Try it: When the string "like" appears in a line of the records, show the whole line.

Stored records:
++++++++++++++++++++

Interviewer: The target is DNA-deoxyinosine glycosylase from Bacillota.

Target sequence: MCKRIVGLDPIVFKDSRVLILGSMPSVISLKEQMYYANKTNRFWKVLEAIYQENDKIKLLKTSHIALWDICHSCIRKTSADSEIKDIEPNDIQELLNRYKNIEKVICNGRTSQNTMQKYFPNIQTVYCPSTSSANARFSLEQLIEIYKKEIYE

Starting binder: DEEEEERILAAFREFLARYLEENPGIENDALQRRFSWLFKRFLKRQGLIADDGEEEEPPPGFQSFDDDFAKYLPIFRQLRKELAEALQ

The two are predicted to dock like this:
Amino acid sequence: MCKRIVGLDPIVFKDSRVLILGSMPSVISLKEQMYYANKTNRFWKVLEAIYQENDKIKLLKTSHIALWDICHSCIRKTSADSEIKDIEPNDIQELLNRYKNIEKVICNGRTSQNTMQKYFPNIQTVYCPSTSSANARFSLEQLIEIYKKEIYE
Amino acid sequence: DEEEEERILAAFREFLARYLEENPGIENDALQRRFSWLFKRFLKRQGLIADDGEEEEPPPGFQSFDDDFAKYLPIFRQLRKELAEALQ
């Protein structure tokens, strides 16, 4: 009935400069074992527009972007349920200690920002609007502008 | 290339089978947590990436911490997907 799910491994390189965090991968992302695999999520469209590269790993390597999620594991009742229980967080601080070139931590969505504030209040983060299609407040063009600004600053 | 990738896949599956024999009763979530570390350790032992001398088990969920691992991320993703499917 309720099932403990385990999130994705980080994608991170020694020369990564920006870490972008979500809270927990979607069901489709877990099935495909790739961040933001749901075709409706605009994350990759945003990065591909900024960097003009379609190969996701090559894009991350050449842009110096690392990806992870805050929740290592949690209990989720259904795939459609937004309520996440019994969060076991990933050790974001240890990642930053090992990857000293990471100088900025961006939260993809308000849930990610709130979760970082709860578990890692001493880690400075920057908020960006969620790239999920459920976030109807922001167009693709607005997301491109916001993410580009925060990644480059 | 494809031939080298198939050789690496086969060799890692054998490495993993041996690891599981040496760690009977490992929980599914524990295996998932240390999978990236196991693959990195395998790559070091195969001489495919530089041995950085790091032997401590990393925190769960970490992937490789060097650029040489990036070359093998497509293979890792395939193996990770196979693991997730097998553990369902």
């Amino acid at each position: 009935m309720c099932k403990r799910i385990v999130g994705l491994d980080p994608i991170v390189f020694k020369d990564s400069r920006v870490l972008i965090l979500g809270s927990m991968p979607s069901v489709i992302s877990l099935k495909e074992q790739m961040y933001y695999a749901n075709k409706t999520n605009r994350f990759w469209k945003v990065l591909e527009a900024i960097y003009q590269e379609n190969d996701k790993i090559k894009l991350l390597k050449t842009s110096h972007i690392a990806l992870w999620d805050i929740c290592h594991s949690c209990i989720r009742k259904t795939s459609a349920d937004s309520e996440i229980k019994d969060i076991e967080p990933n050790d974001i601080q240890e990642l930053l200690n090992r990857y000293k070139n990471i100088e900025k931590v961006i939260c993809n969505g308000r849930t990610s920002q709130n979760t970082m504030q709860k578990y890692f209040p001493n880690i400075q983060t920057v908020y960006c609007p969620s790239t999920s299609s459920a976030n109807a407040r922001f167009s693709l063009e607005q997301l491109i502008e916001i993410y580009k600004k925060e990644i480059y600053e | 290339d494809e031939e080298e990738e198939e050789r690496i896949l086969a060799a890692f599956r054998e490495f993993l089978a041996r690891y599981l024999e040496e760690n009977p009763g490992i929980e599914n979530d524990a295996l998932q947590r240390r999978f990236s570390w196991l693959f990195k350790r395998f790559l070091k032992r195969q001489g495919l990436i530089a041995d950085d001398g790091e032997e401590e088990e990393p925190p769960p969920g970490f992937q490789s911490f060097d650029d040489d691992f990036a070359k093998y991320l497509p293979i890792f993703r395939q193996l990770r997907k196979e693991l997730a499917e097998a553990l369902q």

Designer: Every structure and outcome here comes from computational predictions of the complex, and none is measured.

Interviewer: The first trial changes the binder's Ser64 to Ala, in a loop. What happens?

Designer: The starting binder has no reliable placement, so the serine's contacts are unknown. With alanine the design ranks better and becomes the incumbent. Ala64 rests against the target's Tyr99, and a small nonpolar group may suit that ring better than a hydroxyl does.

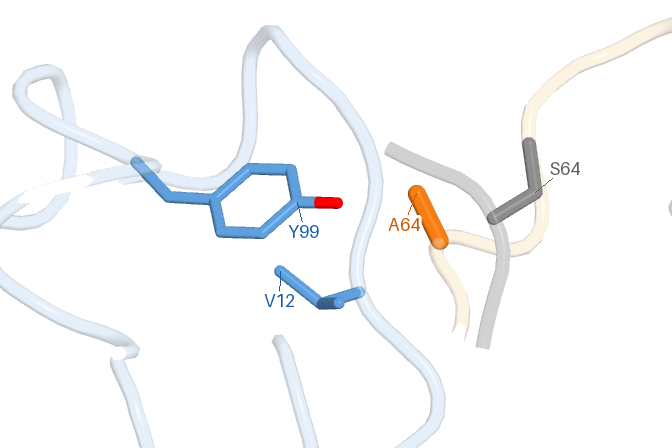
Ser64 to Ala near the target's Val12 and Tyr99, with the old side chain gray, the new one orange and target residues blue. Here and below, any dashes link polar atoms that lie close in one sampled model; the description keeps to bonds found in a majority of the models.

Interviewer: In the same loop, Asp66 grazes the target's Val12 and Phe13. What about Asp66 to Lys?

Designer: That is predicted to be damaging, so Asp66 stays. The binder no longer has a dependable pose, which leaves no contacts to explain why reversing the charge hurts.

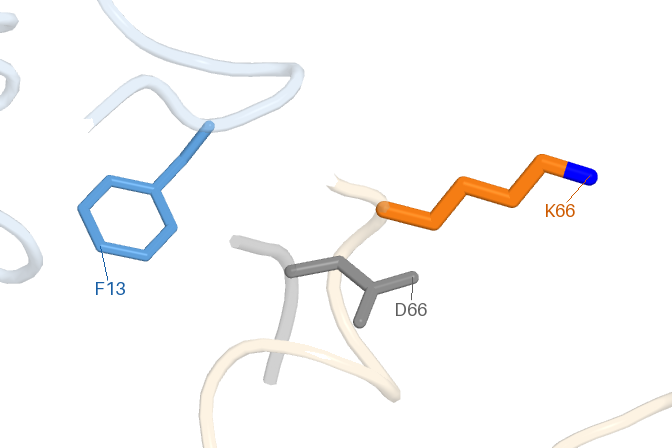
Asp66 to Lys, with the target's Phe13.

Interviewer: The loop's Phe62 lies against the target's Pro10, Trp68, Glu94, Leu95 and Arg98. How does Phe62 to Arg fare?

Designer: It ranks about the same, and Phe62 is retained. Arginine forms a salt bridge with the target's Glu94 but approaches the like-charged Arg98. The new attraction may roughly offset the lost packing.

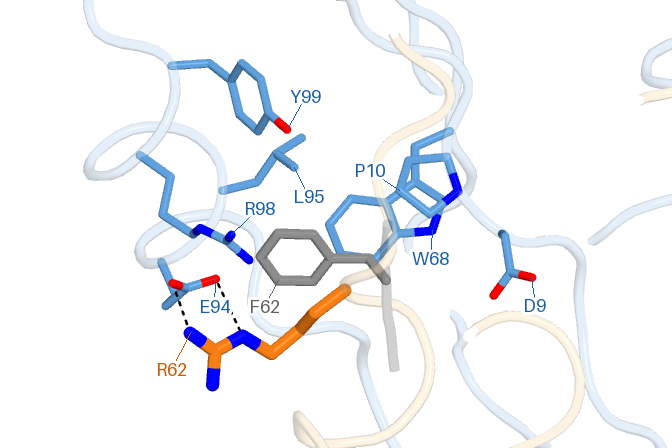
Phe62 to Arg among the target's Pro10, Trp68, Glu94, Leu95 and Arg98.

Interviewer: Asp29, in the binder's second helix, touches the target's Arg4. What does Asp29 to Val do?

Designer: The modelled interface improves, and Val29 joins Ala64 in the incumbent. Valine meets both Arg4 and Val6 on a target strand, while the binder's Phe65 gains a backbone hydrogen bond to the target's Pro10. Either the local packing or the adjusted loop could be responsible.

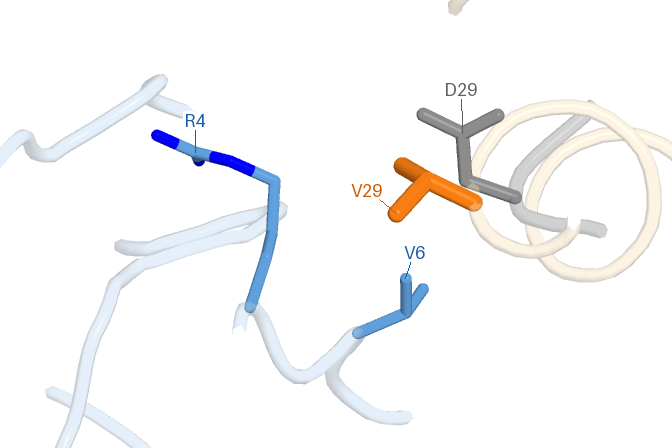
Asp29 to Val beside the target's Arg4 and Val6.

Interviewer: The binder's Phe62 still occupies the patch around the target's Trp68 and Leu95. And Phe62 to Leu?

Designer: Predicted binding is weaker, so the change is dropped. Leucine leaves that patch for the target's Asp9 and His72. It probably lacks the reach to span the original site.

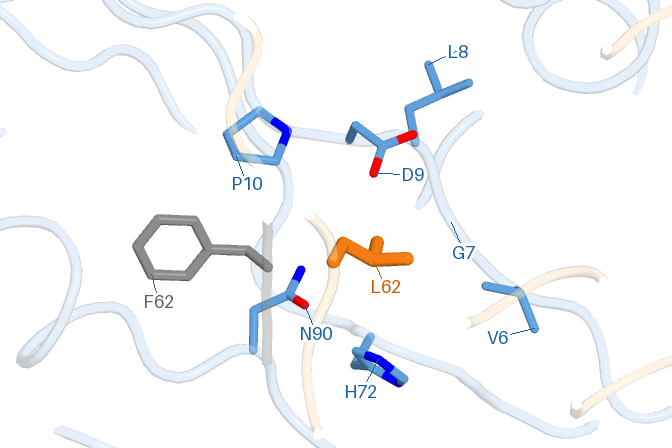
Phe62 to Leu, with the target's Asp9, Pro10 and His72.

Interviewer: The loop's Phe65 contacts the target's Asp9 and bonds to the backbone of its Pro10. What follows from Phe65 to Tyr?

++++++++++++++++++++

Exercise output:
The two are predicted to dock like this:
Designer: It ranks about the same, and Phe62 is retained. Arginine forms a salt bridge with the target's Glu94 but approaches the like-charged Arg98. The new attraction may roughly offset the lost packing.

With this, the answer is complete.